右も左も分からない知らない土地で、しかも自分の身の回りを世話してもらうのが普通の、お坊ちゃんお嬢様だった2人は大層、苦労をしたそうだ。

しかし、この町で暮らした時間は、2人にとって、何よりも輝いた宝物の日々だった。

そう、懐かしみながら思い出話を語るおばあちゃんのキラキラした目が、私は好きだ。

ちなみに、結婚を反対してた周囲が2人の駆け落ちという結果に、どう結論を出したかと言うと、最終的には、祖父が祖母の家の婿になり、才崎の当主を祖母とする。
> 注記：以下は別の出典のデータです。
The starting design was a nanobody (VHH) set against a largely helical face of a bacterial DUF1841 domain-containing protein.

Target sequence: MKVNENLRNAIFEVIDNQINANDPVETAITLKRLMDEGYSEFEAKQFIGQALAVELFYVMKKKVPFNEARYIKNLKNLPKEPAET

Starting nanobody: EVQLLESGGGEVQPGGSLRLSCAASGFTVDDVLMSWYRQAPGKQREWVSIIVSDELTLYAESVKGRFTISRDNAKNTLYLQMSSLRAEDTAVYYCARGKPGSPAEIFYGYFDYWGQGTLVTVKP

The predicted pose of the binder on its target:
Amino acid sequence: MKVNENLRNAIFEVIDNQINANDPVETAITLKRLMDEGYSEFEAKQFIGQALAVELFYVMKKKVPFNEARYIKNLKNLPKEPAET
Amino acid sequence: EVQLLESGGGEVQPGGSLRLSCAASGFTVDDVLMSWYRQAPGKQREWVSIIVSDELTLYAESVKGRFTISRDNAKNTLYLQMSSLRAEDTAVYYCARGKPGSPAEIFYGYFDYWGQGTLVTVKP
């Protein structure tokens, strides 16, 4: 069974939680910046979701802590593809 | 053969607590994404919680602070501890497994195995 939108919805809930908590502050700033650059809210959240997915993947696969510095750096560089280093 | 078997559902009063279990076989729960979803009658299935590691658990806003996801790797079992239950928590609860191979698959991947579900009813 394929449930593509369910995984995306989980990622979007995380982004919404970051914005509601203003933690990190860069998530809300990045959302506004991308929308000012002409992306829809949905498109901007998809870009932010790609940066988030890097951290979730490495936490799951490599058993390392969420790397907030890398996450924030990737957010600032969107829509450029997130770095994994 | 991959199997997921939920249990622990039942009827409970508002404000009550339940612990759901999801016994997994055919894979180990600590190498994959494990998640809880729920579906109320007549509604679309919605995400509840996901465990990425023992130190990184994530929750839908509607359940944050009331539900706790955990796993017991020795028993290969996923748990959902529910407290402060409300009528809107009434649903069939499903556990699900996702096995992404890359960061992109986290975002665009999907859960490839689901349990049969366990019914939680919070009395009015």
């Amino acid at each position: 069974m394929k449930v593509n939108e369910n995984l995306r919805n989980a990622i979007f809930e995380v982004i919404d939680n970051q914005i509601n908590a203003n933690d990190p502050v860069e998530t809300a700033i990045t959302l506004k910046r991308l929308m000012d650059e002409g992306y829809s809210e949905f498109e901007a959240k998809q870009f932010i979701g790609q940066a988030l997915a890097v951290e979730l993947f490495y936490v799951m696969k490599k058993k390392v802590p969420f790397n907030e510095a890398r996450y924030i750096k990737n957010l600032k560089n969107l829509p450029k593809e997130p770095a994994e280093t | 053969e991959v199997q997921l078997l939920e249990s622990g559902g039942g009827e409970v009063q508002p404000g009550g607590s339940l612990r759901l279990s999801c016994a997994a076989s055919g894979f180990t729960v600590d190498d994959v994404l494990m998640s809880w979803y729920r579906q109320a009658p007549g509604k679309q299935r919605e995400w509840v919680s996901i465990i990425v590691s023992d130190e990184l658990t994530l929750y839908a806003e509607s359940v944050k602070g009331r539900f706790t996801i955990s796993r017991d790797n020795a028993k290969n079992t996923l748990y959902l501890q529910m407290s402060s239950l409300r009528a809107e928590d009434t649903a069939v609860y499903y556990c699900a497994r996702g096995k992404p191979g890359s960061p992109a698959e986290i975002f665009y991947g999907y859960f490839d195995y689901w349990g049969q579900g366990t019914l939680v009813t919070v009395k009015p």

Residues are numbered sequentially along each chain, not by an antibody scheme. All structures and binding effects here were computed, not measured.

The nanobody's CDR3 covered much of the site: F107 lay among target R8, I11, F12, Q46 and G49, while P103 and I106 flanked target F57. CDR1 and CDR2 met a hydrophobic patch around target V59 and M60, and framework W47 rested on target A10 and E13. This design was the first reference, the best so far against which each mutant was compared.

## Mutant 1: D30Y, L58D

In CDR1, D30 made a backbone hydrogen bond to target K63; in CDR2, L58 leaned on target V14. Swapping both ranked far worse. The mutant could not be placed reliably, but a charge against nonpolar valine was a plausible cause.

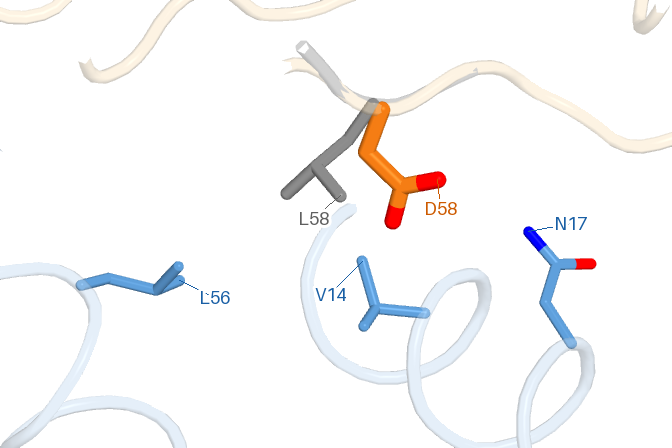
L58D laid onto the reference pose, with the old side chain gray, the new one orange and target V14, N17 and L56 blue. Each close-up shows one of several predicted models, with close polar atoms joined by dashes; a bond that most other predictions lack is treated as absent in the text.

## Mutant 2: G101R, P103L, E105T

という形で譲歩したそうだ。

祖母は一人娘で、兄弟はいなかった。
元々、祖母には婚約者がいて、その人が婿として才崎に入り、家を継ぐ予定だった。

しかし、祖母は才崎のライバルだった家の次期当主である祖父と恋に落ちた。

まるで、和製版ロミジュリだ。

祖父は実家から勘当されたが、それが逆に才崎に婿養子として認められる結果となり、表面上はハッピーエンドを迎えた。

祖母の元婚約者とも、和解は成功したらしい。

そして、何度も数々のピンチを乗り越え、2人は幸せを掴んだのだ。

そんな2人を、孫として尊敬するし、誇りに思う。



「…表面上、は?」

私の語った表現に、雅徳君が訝しがる。

「ええ。だって、結婚はゴールではないでしょう?ハッピーエンドだと断言出来るのはきっと、その人生が終わりを迎える時だと思うんです。ああ、幸せな人生だった、そう言えて初めて、ハッピーエンドだと」

「成る程。一理あるな」

「ただ、語る上での、一つの区切りと言うか、結末として、ハッピーエンドと言える結果を掴んだな、と」

「確かにそうだな。お前の祖父母は、障害を乗り越え、想いを形にした。周りに流されず、離別ではなく共にあることを守りきったのだから」

「ええ!そうなんです!」


ズイ、と私は、隣の雅徳君を見上げた。


私を送って、そのまま、おばあちゃんのお昼ご飯を食べに家に寄った雅徳君は、私のおばあちゃん語りに付き合ってくれている。

おばあちゃんは今少し、キッチンへ行っていた。


「私は祖父を知りません」


私が生まれた時には、亡くなっていた。


「しかし、祖父の遺した“幸せだった”という祖母あての手紙は拝見したことがあります。私は、祖父に幸せだったと言われた祖母に憧れを抱いているのです」

「ホー。にしても、お前」

「はい?」

「二三代さんの話になったら、キャラ変わったな」

「!」

つい、夢中になってしまっていたことに、今さら恥ずかしくなる。

「そ、そうですか?」

別に、キャラを普段偽ってる訳でもないが、東京の実家では一応“お嬢様”として求められる振る舞いを意識してた。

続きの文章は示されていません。